2. Morphologisch-histologische Ebene

HINWEIS: Für diese Analyse ist es notwendig, histologische Schnitte zu verwenden. Der erste Schritt besteht darin, das Gewebe zu sammeln.

  1. Fixierung und Dehydrierung
    1. Verwenden Sie eine Fixierlösung, um die Strukturen zu erhalten. Verwenden Sie für Anuragewebe vorzugsweise Methacarn oder Bouin-Lösung, die über den restlichen Fixierlösungen empfohlen wird (Tabelle 1).
      HINWEIS: Alle Substanzen müssen zum Zeitpunkt der Verwendung gemischt werden.

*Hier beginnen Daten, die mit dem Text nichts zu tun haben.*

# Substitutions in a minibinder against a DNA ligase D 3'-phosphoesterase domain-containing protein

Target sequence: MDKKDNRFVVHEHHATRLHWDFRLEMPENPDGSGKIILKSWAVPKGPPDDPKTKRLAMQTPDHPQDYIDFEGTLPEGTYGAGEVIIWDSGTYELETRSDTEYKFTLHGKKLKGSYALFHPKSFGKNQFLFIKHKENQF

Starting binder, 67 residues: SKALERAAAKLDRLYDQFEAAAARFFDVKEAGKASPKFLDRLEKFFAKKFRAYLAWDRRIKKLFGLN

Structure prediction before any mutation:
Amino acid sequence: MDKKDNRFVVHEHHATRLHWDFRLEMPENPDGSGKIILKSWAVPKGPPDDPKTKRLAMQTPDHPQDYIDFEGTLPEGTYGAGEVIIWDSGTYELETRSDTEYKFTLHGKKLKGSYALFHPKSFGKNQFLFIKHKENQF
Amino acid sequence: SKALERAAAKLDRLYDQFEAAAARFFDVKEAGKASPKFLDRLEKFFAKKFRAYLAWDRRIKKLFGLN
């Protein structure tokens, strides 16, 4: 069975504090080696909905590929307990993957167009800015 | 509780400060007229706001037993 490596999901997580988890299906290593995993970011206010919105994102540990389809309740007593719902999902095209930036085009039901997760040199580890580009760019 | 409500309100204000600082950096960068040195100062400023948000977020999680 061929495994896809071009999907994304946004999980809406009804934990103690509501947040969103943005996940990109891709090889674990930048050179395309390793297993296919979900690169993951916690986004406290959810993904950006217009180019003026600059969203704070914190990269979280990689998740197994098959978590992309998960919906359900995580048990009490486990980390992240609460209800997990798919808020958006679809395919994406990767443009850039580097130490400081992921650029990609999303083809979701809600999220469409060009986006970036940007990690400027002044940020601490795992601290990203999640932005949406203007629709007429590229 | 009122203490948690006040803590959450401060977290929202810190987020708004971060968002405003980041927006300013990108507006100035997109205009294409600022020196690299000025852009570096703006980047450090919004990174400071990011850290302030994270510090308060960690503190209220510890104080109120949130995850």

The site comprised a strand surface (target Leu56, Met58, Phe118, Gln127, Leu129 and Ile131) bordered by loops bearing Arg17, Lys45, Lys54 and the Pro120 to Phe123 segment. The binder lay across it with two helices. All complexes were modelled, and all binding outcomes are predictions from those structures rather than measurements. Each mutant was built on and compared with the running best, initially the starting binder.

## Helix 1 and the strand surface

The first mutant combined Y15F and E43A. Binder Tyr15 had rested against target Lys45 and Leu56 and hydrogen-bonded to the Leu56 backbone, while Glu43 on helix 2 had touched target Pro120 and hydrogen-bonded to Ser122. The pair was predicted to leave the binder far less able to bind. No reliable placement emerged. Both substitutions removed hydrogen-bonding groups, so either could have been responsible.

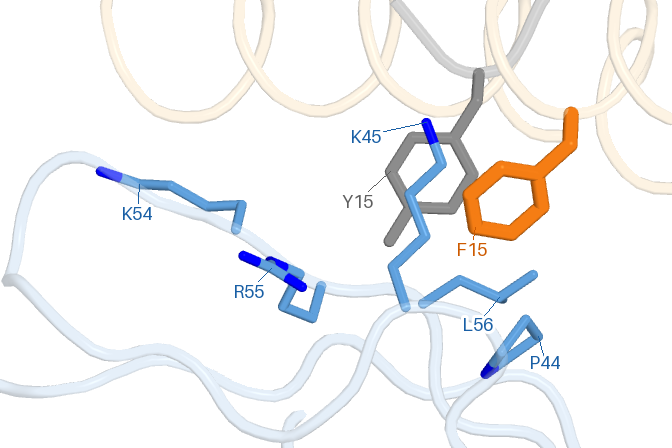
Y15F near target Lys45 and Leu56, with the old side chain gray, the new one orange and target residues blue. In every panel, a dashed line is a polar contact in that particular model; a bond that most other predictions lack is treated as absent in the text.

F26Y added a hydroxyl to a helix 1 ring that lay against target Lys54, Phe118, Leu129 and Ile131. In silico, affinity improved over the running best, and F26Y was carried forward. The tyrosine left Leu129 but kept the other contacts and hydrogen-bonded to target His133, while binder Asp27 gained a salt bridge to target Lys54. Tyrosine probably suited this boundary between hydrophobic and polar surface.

    2. Kaulquappen oder ein Gewebefragment von 50-100 mg in ein konisches Röhrchen mit 1-2 ml Fixierlösung bei 4 °C für 3 h geben. Waschen Sie das Tuch 30 Minuten lang in der gleichen Menge 70%igen Ethylalkohols.
    3. Legen Sie das Taschentuch in eine frische 70%ige Ethylalkohollösung.
      HINWEIS: Es ist möglich, den Vorgang zu diesem Zeitpunkt für einige Tage zu unterbrechen, bevor Sie mit der Dehydrierung fortfahren.
    4. Dehydrieren Sie das Gewebe in einer Reihe von Alkohollösungen: Ethylalkohol 80% (10 min), Alkohol 90% (10 min), Ethylalkohol 100% (10 min) und Ethylalkohol 100% (10 min).
    5. Diaphanisierung (Clearing) 2 x 10 min in Xylol durchführen.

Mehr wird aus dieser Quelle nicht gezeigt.